[Data for review]:
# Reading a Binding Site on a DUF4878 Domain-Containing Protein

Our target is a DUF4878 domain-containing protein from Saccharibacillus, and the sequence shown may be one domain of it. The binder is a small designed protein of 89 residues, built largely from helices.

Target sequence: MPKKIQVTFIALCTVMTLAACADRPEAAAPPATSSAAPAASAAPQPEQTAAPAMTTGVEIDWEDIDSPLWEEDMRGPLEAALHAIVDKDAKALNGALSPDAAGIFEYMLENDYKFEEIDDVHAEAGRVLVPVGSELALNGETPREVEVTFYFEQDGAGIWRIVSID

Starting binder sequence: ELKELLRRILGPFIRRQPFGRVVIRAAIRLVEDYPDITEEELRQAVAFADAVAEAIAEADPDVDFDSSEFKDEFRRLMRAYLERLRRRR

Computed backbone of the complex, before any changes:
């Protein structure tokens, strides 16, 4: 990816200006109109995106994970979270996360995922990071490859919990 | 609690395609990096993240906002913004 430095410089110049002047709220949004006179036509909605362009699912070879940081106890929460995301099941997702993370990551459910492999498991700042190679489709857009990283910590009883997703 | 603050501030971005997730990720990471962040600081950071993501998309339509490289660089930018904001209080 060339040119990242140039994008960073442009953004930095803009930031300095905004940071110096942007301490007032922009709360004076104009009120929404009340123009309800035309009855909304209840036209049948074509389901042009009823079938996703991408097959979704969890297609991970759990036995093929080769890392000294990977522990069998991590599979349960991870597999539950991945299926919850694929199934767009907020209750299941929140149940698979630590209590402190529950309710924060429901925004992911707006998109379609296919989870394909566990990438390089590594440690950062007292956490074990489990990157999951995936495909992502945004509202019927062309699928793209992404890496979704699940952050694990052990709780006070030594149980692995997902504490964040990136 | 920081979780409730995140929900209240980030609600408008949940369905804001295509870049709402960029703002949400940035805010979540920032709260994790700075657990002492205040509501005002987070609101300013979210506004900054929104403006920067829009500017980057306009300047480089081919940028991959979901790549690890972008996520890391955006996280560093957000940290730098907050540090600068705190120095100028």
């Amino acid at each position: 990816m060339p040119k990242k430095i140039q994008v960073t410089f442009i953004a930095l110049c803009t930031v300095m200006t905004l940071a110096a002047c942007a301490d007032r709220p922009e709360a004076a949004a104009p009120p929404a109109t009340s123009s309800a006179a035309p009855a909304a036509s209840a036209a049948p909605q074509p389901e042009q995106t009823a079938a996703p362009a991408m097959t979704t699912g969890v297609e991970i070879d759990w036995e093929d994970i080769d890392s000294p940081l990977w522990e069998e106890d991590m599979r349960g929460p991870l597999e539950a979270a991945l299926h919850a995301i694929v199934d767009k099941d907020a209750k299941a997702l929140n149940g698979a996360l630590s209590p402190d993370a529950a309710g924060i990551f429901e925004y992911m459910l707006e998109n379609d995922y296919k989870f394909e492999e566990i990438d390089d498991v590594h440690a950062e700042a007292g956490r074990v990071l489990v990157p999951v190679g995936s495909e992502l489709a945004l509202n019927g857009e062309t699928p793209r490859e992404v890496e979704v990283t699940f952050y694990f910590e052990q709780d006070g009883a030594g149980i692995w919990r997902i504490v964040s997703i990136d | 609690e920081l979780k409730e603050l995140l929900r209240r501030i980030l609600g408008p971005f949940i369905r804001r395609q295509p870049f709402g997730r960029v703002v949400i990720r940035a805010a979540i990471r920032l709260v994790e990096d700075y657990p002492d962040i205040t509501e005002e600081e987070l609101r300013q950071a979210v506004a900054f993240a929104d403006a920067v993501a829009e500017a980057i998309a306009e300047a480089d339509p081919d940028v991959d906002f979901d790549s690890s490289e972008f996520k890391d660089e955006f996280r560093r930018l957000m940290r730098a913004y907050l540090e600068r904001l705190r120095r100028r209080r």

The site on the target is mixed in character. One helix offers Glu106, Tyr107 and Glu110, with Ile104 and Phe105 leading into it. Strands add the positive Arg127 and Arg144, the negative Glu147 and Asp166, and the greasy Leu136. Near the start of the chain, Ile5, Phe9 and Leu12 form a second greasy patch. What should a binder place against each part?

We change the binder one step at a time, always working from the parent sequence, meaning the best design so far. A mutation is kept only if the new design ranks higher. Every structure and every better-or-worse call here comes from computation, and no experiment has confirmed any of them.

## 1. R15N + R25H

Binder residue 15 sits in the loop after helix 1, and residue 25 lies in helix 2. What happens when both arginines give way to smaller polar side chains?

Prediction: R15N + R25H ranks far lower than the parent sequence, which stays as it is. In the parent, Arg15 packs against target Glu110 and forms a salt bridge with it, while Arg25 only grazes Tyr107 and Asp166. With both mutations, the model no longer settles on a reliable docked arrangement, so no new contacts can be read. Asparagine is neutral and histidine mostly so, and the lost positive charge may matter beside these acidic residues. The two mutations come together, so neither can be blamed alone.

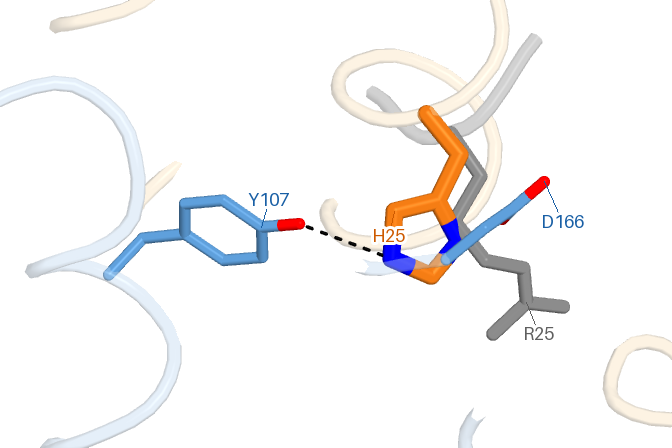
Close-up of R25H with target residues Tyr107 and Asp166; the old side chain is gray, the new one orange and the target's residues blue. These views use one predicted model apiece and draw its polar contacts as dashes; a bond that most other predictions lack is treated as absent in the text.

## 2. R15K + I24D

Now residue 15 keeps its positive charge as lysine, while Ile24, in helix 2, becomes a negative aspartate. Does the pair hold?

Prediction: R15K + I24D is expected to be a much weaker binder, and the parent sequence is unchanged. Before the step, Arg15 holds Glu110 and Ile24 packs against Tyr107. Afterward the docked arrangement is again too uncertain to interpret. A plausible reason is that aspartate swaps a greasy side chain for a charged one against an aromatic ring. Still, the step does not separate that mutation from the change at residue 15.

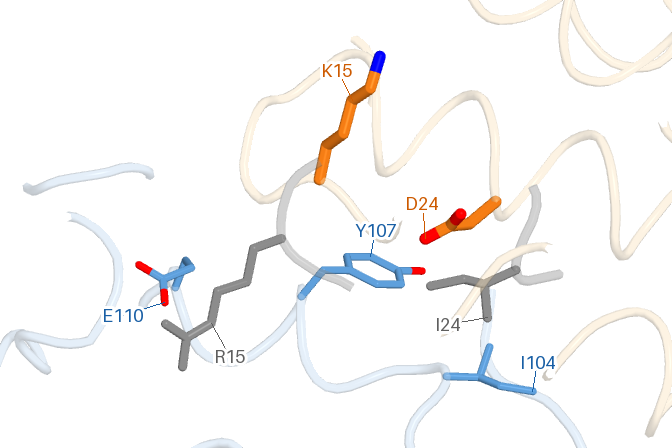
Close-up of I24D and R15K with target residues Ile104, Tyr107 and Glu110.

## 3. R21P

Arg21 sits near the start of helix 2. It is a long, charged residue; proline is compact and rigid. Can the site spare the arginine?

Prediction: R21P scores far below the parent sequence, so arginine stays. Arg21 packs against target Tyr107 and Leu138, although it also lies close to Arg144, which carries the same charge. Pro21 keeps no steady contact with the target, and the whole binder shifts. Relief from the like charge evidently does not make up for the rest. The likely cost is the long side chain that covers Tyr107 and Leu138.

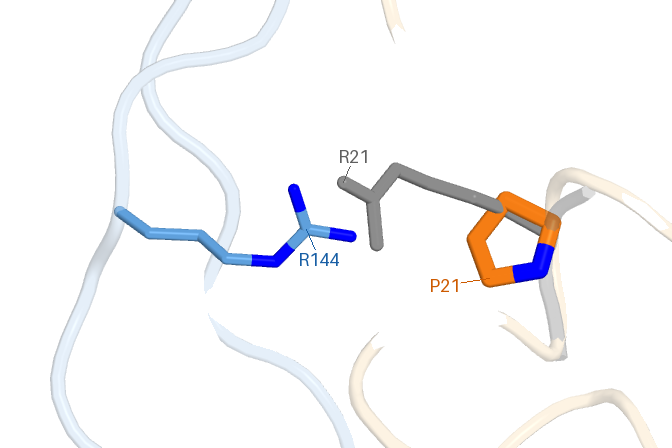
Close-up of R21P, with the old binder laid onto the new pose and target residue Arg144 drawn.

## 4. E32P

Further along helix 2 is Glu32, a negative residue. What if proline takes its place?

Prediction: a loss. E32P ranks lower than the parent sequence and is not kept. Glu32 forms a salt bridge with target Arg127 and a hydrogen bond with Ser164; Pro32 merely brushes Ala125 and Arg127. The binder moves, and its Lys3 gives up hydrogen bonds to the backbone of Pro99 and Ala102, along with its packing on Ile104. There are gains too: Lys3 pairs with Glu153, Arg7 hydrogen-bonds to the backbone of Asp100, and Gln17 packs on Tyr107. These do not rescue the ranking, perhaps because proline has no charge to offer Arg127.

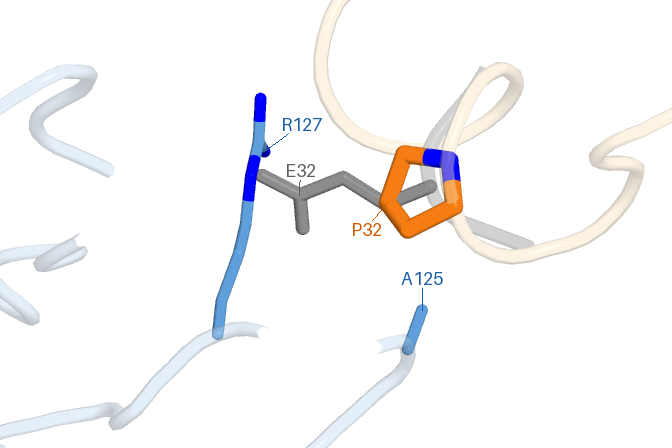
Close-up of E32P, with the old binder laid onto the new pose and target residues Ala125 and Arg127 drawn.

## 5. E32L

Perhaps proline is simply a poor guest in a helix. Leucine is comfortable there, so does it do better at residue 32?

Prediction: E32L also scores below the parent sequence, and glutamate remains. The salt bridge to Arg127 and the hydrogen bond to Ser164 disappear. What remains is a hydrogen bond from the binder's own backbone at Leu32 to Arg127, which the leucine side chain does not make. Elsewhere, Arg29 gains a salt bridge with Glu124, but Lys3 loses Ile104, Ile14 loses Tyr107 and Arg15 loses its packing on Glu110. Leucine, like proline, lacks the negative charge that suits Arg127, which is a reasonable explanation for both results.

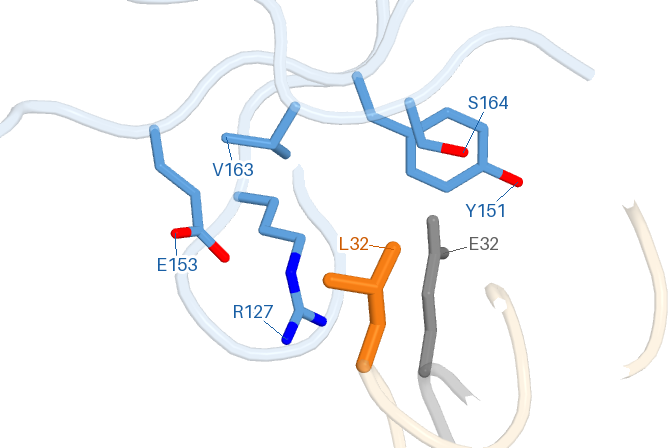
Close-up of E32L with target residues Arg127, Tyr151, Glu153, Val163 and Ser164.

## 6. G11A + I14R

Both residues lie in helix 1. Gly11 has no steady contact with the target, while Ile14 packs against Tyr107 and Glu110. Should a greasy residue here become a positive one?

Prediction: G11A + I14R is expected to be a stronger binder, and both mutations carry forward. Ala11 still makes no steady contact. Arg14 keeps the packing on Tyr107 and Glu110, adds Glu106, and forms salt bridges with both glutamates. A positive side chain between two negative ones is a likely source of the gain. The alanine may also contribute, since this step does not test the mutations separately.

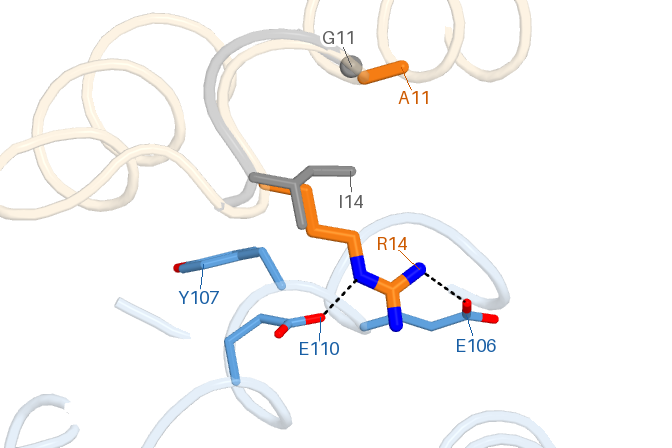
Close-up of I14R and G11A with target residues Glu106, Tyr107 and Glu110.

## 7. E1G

--

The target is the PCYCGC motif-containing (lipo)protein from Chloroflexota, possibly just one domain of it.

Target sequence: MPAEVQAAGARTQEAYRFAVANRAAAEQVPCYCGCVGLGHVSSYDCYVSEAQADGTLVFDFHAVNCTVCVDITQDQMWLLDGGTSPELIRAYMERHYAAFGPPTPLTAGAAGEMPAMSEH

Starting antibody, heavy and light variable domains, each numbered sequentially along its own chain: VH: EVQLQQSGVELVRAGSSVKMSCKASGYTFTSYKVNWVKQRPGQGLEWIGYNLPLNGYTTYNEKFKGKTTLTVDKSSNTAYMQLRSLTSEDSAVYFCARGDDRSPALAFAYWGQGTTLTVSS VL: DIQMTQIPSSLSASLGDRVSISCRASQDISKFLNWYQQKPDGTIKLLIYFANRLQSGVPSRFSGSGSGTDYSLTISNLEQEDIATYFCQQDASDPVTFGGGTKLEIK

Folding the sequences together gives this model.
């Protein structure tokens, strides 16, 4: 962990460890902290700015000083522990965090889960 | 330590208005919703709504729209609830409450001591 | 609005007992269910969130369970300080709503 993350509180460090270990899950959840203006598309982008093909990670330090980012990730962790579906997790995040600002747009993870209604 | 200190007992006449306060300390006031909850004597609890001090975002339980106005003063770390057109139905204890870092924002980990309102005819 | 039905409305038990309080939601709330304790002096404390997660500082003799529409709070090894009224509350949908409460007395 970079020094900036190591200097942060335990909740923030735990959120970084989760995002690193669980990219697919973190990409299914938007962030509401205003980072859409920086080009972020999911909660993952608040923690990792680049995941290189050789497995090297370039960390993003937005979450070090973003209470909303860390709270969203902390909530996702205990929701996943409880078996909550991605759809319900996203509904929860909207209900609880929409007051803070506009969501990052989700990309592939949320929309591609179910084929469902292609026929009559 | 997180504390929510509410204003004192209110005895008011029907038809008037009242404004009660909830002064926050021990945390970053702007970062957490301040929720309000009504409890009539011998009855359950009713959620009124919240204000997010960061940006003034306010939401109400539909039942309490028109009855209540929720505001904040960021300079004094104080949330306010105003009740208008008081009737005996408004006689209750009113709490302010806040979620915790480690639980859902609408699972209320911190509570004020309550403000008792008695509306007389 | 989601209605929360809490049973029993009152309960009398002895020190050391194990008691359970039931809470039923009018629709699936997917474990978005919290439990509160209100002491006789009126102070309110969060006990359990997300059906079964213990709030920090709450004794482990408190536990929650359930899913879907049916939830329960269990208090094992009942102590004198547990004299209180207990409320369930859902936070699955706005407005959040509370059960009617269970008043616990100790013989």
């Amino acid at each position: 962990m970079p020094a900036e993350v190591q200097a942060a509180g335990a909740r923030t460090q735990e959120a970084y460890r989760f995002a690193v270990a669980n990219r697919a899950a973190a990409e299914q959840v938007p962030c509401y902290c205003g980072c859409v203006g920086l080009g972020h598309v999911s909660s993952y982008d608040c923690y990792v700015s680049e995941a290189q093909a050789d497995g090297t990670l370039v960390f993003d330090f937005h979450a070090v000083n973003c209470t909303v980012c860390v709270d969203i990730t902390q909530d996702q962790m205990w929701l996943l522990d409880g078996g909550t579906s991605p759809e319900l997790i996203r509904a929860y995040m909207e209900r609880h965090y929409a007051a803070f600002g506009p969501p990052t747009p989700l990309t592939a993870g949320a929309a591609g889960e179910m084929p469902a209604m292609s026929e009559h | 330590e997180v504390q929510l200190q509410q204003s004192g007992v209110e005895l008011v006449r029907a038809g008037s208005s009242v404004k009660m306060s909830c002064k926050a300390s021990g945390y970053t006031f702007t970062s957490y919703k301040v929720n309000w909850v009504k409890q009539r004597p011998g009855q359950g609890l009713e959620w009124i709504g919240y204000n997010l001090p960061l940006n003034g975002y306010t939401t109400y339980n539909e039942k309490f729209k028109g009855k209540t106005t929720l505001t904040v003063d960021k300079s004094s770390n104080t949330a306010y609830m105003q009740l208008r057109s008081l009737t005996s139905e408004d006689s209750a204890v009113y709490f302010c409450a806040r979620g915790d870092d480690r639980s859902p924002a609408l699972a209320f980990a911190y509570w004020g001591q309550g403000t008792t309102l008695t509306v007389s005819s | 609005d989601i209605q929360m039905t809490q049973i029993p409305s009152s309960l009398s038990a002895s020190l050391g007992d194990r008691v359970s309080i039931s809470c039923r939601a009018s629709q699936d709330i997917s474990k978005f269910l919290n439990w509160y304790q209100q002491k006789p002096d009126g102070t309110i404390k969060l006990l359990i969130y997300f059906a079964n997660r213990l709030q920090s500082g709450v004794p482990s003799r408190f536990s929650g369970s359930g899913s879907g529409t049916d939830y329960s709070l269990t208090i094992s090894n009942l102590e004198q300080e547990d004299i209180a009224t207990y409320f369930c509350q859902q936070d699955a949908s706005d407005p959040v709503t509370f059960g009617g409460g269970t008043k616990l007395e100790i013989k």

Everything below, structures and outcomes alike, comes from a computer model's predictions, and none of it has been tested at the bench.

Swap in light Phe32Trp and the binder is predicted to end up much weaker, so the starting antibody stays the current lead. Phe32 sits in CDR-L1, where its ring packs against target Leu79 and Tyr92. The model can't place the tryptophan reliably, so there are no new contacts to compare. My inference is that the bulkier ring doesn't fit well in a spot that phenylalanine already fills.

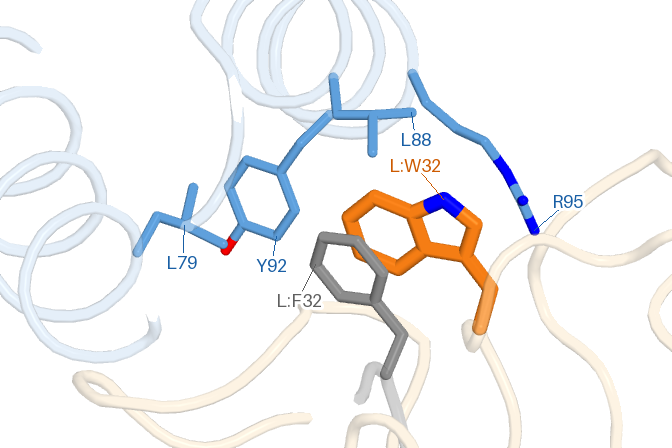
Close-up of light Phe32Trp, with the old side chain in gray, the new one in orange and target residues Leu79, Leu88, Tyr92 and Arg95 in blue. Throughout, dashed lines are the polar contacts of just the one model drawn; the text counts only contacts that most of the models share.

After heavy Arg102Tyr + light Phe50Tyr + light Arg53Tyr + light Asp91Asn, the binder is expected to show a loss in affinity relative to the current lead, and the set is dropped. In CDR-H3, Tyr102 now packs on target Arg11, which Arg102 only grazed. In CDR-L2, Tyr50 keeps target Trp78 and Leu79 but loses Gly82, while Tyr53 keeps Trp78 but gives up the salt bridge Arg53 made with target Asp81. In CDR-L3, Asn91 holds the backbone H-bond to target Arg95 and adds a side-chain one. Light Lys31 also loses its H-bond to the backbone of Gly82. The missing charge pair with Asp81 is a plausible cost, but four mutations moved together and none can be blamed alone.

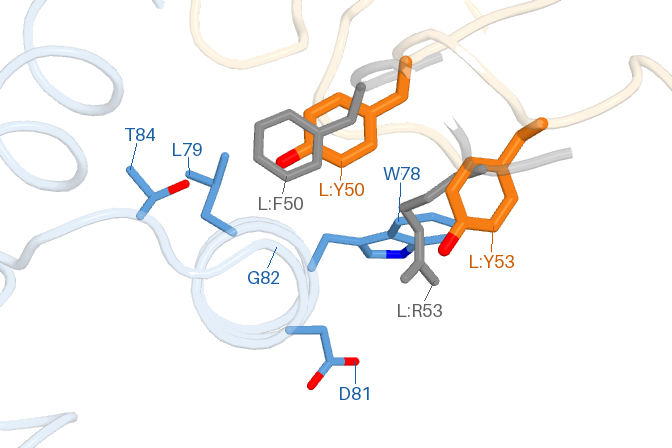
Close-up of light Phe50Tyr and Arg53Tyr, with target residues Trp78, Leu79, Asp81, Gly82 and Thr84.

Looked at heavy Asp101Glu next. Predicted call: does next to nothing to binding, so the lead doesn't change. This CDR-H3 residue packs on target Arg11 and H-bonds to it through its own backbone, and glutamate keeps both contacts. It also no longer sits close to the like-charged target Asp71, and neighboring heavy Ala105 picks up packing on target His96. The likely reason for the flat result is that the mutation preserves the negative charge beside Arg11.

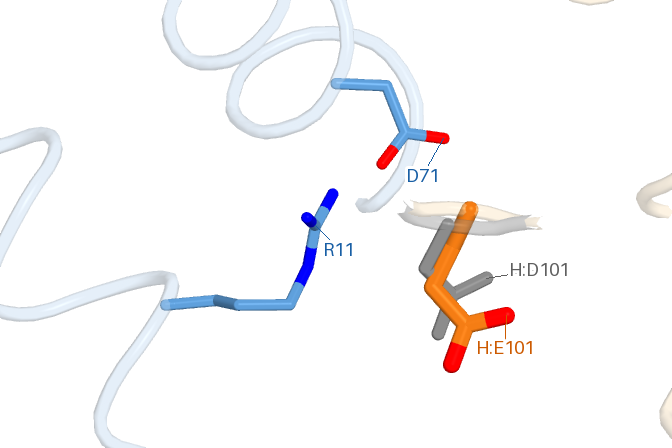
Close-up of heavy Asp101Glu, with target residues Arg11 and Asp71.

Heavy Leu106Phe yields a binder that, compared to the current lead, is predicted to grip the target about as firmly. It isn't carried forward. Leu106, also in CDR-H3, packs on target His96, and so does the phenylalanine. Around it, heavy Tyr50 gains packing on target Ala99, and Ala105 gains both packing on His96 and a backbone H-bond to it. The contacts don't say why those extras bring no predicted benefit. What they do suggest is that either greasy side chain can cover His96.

[What you will do]:
Using the entries above, transcribe exactly from the line that has "Swap in light" through the line that has "Close-up of light Phe32Trp, with". Pictures are dropped.

[Answer space]:
Swap in light Phe32Trp and the binder is predicted to end up much weaker, so the starting antibody stays the current lead. Phe32 sits in CDR-L1, where its ring packs against target Leu79 and Tyr92. The model can't place the tryptophan reliably, so there are no new contacts to compare. My inference is that the bulkier ring doesn't fit well in a spot that phenylalanine already fills.

Close-up of light Phe32Trp, with the old side chain in gray, the new one in orange and target residues Leu79, Leu88, Tyr92 and Arg95 in blue. Throughout, dashed lines are the polar contacts of just the one model drawn; the text counts only contacts that most of the models share.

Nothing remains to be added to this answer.